It's not about the slides
This week I've been preparing for a train-the-trainer session, and part of that process involved going through my slide deck. As I was refining a few sections I had the strange realization that I haven't changed many of the slides since I first created them ten years ago. Yet they still work, because of something invisible but powerful - cognitive sequence.
These slides have been shown to tens of thousands of people in all kinds of environments - conference rooms, boardrooms, team sessions, on stages. Looking at them again I realize that they're quite basic, especially compared to what's possible now. I made all of the graphics myself using PowerPoint shapes.

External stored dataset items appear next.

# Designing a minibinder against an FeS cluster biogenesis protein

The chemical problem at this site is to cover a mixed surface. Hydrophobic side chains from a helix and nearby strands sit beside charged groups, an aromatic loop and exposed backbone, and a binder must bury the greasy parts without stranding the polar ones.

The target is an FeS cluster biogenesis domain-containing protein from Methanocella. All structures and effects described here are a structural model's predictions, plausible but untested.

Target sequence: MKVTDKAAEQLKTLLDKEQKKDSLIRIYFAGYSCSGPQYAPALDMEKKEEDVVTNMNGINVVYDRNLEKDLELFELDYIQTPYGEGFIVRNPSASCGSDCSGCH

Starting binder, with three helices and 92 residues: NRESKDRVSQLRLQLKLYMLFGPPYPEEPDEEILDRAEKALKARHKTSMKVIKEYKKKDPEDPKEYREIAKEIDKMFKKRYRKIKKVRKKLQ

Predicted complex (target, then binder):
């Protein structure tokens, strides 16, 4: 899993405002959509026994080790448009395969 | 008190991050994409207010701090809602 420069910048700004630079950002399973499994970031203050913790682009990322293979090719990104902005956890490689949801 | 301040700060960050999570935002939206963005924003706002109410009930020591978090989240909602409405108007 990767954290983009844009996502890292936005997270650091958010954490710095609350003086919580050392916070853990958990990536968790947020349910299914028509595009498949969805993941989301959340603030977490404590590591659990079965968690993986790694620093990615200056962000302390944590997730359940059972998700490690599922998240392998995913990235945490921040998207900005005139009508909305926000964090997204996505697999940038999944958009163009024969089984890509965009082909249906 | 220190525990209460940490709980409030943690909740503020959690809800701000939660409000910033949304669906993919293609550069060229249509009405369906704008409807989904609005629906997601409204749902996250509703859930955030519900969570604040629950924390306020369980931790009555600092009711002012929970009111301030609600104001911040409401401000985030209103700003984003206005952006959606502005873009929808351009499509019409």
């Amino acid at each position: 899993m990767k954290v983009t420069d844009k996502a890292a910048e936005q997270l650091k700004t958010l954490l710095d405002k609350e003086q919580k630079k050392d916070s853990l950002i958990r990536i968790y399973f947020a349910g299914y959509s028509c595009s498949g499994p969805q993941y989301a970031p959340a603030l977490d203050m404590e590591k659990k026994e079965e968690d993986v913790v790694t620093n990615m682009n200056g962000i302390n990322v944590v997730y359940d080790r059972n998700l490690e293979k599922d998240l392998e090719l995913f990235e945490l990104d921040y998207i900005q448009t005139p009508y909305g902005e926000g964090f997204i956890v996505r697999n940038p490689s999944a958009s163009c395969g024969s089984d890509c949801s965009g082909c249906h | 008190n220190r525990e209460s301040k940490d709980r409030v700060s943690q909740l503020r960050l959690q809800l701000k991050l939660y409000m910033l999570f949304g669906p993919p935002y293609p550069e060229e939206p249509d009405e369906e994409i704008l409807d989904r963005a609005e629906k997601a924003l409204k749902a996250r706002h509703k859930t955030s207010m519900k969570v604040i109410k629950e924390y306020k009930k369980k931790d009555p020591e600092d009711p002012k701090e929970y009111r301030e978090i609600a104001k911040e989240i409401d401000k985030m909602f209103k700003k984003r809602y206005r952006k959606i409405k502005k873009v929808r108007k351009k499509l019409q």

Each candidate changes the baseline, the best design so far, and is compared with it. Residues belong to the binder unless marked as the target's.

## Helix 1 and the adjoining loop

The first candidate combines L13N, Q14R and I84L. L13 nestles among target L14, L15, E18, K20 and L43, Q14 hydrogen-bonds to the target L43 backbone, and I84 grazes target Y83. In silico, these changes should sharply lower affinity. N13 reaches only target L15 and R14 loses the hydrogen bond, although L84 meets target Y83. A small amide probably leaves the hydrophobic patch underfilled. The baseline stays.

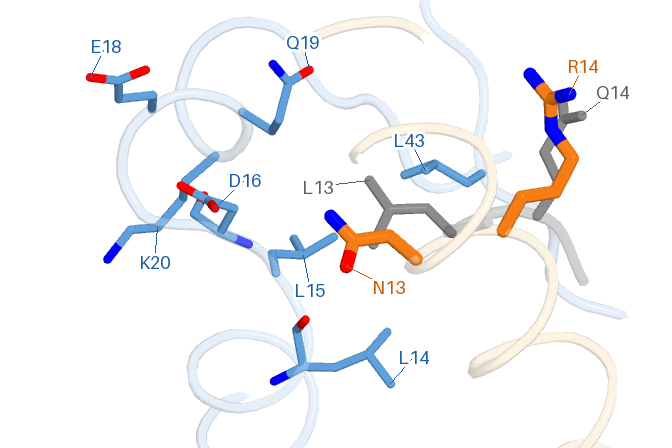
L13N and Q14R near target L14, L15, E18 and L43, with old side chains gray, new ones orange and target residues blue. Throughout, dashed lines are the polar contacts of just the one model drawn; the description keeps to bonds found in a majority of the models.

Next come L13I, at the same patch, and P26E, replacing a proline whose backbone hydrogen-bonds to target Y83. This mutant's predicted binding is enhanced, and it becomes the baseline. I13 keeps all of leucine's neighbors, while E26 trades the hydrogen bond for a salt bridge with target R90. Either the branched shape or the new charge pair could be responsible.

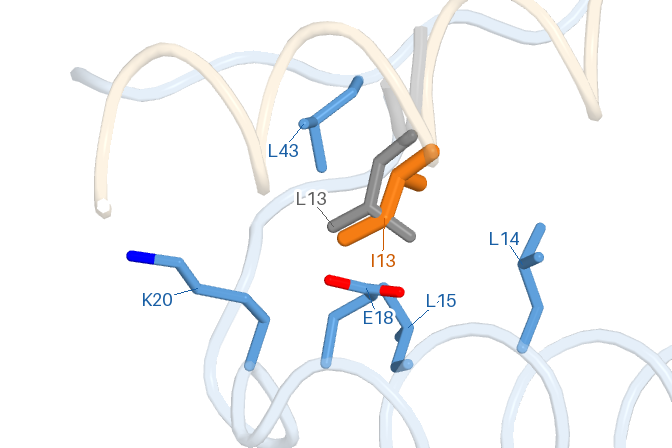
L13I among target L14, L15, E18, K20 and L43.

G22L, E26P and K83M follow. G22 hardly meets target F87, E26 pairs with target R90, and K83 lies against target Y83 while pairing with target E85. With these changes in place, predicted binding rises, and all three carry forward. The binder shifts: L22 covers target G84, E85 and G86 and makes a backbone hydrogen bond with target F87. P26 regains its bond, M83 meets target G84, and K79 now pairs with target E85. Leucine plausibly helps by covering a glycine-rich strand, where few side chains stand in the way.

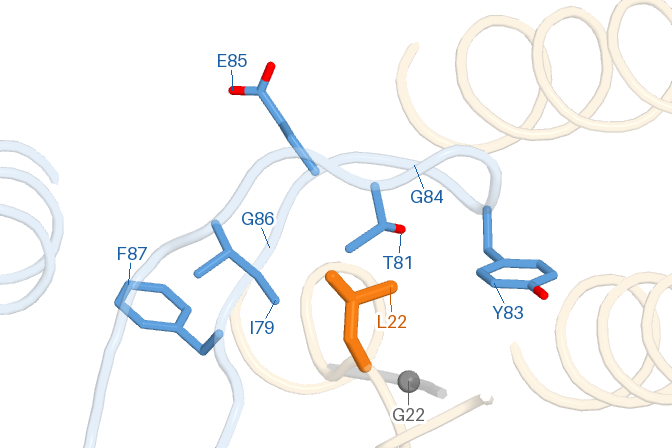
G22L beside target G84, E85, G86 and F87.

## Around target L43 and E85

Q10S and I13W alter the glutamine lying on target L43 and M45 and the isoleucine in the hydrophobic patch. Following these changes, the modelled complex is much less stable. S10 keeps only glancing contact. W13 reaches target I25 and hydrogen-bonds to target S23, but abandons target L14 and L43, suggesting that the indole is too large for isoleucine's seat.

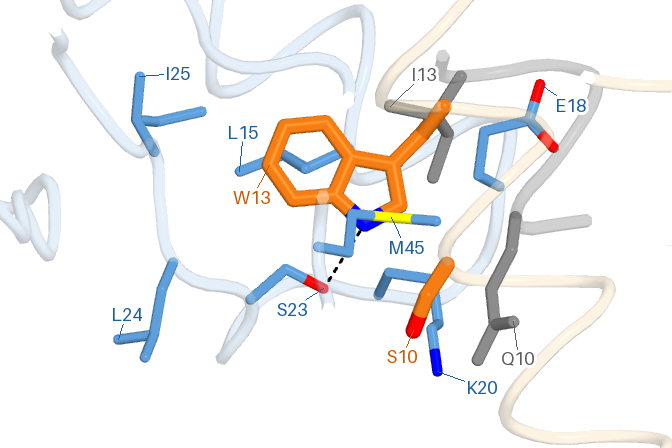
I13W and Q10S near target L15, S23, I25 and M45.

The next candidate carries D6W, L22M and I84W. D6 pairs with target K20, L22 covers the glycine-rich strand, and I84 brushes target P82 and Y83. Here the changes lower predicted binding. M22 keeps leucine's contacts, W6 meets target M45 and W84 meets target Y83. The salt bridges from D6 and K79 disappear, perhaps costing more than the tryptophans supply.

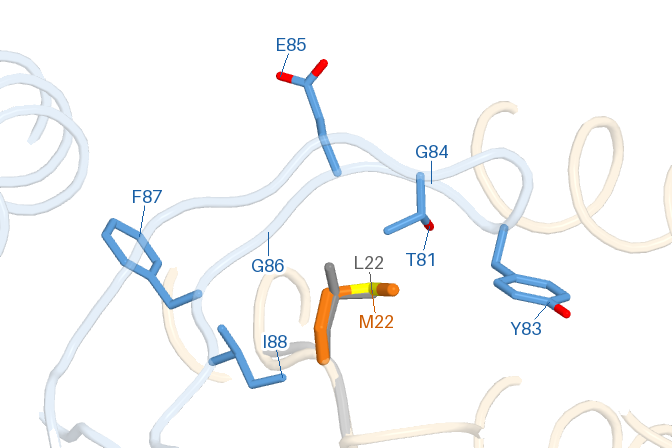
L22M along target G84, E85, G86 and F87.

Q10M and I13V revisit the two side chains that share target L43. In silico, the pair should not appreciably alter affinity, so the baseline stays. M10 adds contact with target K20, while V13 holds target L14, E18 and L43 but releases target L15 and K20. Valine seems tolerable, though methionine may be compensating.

What makes them effective isn't the slides themselves, but the concepts behind them and how those ideas are structured.
I see this so often when people are preparing for an important presentation. A disproportionate amount of time gets spent on formatting, layout, wording, and visual aesthetics. It makes sense, because those are the parts we can see and control, and improving them gives the feeling that we're making progress. But they're not what determines whether the idea actually lands or holds value.
We've all seen highly polished presentations fall flat because the audience couldn't connect with their message, and I've seen speakers with no slides at all hold a room because their ideas were organized in a way that made sense for different ways of thinking.
When we let go of the need to control every detail, we can focus on connecting with the audience in a way their brains can actually process.
The most effective communicators don't rely on perfect slides. They organize their thinking so that it lands clearly, regardless of who is in the room.
And if you're wondering, I am still using PowerPoint shapes to make my graphics.